#### [Problem requirements]
Only the lines below between the ones containing "Mutating a nanobody" and "The two are", inclusive, are to be reproduced, each exactly as it stands.

#### [Data to process]
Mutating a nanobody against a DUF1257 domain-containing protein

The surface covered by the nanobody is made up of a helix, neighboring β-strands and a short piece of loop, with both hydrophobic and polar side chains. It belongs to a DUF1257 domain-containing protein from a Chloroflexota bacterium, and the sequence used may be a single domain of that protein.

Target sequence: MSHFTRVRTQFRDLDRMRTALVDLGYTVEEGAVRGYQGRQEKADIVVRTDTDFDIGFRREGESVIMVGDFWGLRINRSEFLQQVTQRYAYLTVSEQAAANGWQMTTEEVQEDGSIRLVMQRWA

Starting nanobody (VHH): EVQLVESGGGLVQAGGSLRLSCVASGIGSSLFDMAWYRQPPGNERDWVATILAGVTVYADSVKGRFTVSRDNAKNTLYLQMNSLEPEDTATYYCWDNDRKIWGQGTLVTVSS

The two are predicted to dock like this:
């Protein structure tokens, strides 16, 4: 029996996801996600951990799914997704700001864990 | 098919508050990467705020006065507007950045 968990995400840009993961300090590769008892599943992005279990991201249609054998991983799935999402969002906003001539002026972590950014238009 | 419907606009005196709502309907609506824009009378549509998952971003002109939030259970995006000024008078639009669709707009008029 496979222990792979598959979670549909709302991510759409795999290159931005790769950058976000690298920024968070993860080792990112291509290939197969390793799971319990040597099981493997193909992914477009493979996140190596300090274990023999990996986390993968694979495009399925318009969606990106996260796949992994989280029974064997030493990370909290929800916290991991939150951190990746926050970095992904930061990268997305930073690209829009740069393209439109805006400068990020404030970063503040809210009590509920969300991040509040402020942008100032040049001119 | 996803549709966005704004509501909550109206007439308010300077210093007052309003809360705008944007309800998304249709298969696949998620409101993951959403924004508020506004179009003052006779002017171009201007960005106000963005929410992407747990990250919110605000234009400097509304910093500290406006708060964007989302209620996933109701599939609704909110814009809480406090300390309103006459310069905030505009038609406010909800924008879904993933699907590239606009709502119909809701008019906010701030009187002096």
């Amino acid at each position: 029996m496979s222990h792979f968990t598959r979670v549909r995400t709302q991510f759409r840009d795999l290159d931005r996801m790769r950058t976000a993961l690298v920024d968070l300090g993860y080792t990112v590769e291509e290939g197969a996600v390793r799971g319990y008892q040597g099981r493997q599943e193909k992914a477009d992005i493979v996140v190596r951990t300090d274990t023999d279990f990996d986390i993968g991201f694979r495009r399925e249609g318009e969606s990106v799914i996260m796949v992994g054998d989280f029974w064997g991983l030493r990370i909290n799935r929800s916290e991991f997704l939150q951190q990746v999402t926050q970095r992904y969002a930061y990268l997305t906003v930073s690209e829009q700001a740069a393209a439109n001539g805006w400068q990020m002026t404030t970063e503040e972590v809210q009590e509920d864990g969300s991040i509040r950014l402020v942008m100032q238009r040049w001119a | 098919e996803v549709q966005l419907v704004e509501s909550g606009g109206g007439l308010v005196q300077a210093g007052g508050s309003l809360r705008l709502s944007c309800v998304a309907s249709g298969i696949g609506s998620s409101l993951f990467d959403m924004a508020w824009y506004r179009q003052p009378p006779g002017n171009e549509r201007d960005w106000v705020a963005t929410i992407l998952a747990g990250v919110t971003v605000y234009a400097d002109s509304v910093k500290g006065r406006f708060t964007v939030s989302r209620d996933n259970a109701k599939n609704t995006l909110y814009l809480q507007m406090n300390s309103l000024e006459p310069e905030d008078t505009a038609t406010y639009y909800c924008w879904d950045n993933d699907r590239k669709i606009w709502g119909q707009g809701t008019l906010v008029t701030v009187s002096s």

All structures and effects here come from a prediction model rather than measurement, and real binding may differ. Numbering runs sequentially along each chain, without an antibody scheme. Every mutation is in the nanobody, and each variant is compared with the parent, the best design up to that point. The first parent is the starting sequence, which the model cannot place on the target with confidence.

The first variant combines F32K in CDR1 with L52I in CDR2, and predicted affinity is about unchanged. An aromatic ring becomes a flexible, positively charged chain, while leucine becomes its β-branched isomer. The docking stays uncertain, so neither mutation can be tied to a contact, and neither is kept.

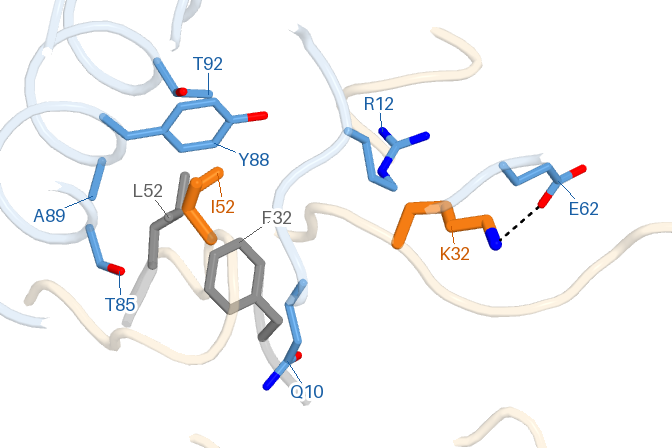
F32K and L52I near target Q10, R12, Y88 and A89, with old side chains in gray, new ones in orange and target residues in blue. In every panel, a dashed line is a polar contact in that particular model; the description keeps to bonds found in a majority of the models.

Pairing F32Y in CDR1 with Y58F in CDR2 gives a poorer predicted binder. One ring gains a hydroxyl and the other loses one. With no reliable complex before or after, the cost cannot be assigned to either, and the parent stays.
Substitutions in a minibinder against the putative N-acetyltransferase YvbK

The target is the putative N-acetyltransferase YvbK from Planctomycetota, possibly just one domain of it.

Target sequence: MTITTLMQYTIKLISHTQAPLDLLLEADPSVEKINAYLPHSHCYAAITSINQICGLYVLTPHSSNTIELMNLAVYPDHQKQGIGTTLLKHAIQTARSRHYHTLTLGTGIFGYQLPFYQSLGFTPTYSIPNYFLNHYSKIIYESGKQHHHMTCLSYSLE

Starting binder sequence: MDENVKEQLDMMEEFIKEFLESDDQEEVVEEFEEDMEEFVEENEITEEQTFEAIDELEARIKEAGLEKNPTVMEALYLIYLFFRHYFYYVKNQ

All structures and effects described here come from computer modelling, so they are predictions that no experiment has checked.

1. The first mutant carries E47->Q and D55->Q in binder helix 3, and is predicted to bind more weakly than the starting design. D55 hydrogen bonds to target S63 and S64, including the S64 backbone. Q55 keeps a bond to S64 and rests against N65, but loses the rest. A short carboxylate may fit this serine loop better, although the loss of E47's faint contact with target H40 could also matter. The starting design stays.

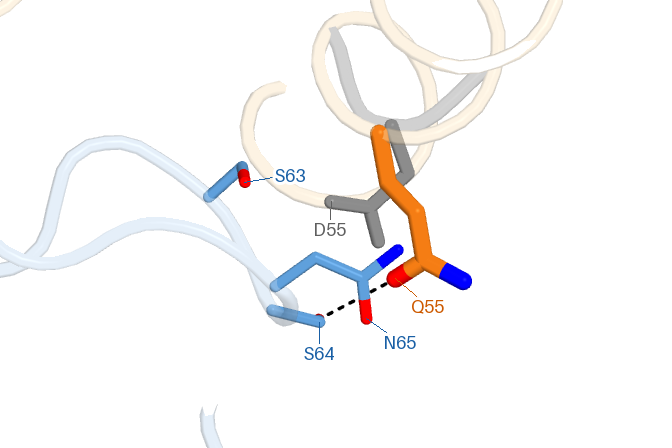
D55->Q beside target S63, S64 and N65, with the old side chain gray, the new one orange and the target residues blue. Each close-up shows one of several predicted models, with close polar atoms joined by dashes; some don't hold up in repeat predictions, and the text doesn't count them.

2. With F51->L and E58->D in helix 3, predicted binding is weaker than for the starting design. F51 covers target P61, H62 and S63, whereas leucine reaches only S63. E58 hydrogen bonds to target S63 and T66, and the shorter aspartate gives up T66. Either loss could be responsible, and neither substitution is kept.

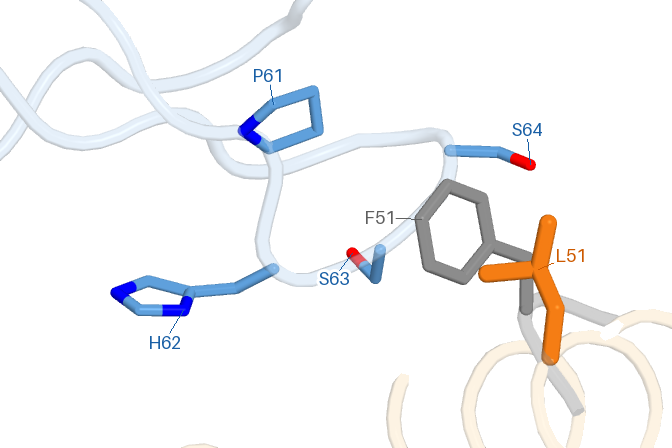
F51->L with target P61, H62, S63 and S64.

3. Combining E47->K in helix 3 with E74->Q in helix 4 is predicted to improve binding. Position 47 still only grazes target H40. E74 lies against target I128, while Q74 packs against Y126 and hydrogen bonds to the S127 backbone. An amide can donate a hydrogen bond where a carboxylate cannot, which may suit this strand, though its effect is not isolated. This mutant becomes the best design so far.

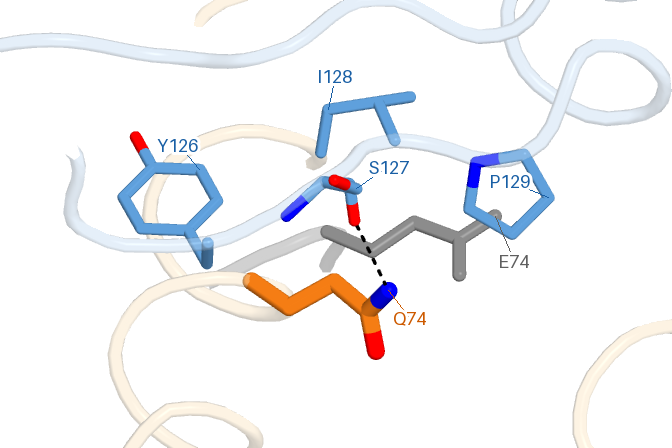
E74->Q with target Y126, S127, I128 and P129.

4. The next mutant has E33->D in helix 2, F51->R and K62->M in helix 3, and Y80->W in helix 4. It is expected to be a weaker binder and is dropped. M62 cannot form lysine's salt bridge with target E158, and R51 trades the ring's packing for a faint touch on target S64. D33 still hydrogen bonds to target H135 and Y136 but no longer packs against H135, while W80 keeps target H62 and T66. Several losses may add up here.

* * *

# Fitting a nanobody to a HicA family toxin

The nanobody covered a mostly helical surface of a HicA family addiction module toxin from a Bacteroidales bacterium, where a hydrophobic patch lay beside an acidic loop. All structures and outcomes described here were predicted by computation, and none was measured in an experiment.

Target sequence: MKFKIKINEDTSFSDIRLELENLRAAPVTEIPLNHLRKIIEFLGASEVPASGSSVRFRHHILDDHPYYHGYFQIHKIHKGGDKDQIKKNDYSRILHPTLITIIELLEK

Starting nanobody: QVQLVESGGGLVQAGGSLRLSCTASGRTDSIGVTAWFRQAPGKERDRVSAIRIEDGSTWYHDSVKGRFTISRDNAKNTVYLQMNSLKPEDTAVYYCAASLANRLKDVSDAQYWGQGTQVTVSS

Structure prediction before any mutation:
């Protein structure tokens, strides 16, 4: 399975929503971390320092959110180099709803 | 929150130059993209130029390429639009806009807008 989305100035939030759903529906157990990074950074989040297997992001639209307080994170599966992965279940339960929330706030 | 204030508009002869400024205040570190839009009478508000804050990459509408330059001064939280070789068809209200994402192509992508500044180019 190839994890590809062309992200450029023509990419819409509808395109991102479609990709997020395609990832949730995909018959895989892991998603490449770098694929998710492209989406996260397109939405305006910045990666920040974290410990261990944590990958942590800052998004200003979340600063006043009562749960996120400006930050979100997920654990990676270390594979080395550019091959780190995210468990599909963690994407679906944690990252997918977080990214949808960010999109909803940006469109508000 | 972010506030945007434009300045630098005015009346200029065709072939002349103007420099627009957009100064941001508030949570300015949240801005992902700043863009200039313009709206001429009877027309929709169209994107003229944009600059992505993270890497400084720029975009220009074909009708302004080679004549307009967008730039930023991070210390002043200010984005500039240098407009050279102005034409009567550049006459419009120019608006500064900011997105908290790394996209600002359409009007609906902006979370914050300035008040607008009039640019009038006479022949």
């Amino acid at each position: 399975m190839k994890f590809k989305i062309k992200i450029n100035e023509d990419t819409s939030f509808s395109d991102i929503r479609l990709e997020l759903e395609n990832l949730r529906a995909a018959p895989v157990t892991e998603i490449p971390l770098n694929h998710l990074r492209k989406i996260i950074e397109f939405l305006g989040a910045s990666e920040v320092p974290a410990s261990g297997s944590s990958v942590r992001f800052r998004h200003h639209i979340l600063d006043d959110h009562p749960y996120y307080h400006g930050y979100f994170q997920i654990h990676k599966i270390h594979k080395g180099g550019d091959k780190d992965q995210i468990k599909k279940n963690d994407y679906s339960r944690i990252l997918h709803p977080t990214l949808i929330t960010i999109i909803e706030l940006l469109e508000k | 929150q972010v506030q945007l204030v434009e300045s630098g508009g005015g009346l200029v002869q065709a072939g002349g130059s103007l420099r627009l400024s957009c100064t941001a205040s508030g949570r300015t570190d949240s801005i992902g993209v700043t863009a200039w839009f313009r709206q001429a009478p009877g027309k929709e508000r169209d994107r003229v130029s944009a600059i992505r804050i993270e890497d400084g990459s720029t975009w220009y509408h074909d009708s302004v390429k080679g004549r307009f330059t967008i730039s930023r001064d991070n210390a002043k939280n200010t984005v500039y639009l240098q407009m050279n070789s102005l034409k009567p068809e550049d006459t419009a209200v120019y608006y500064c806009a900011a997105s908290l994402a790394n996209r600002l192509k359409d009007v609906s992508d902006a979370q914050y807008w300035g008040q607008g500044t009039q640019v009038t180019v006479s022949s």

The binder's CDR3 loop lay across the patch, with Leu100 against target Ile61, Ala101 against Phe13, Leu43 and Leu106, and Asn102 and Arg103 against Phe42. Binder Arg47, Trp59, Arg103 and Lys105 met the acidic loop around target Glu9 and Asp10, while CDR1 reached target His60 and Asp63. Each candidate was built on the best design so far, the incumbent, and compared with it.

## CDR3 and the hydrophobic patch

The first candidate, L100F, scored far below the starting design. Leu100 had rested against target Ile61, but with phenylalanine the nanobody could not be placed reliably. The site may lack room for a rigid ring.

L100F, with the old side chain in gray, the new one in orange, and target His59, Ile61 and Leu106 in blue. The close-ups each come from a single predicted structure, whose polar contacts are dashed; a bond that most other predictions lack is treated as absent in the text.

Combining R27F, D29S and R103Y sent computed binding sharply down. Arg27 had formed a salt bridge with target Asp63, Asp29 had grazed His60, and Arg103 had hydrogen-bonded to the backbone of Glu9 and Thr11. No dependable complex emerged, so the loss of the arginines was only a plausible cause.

...

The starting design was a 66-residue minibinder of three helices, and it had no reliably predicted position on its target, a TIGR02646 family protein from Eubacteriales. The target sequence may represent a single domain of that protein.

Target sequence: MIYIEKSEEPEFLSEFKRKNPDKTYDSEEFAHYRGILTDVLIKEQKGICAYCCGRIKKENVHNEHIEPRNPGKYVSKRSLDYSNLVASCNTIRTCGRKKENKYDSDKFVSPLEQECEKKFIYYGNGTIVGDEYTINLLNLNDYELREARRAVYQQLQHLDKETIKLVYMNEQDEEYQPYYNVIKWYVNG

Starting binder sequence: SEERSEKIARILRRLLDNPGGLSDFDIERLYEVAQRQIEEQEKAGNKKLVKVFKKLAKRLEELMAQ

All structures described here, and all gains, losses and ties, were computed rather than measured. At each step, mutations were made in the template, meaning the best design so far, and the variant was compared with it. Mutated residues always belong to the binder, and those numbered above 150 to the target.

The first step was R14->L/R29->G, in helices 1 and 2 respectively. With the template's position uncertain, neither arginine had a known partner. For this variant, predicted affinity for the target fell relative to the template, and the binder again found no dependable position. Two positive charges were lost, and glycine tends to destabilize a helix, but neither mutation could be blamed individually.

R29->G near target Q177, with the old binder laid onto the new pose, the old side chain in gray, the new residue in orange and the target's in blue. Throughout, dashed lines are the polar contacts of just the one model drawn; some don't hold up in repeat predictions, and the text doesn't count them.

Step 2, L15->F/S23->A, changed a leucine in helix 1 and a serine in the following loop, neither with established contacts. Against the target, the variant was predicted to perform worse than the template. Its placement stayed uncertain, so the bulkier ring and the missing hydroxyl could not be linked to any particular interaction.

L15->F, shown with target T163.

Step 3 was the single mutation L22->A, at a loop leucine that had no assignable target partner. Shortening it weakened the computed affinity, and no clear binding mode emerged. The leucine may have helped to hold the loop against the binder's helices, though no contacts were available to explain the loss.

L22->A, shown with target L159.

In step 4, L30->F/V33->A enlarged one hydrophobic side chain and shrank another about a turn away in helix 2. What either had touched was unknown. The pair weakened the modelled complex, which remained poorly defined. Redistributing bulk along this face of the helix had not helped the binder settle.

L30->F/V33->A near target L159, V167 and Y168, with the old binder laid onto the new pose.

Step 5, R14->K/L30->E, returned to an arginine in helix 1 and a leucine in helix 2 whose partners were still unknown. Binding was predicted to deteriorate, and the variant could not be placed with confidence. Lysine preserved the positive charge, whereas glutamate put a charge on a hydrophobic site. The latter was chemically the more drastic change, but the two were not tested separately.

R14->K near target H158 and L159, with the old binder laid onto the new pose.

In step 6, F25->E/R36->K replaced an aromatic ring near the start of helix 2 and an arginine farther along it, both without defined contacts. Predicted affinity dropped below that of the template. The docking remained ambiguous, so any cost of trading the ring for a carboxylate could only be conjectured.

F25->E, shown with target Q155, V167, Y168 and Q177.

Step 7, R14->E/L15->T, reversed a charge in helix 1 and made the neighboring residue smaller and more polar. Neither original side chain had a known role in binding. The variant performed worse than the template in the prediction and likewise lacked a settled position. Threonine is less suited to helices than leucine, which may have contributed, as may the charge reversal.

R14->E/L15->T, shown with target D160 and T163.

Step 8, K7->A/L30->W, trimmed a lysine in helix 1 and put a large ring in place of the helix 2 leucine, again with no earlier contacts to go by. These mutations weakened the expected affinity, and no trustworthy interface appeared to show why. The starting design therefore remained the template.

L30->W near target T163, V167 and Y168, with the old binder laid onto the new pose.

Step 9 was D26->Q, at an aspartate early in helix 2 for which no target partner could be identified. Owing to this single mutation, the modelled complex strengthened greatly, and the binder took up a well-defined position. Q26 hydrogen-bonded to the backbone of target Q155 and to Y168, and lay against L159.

#### [Task result]
Mutating a nanobody against a DUF1257 domain-containing protein

The surface covered by the nanobody is made up of a helix, neighboring β-strands and a short piece of loop, with both hydrophobic and polar side chains. It belongs to a DUF1257 domain-containing protein from a Chloroflexota bacterium, and the sequence used may be a single domain of that protein.

Target sequence: MSHFTRVRTQFRDLDRMRTALVDLGYTVEEGAVRGYQGRQEKADIVVRTDTDFDIGFRREGESVIMVGDFWGLRINRSEFLQQVTQRYAYLTVSEQAAANGWQMTTEEVQEDGSIRLVMQRWA

Starting nanobody (VHH): EVQLVESGGGLVQAGGSLRLSCVASGIGSSLFDMAWYRQPPGNERDWVATILAGVTVYADSVKGRFTVSRDNAKNTLYLQMNSLEPEDTATYYCWDNDRKIWGQGTLVTVSS

The two are predicted to dock like this:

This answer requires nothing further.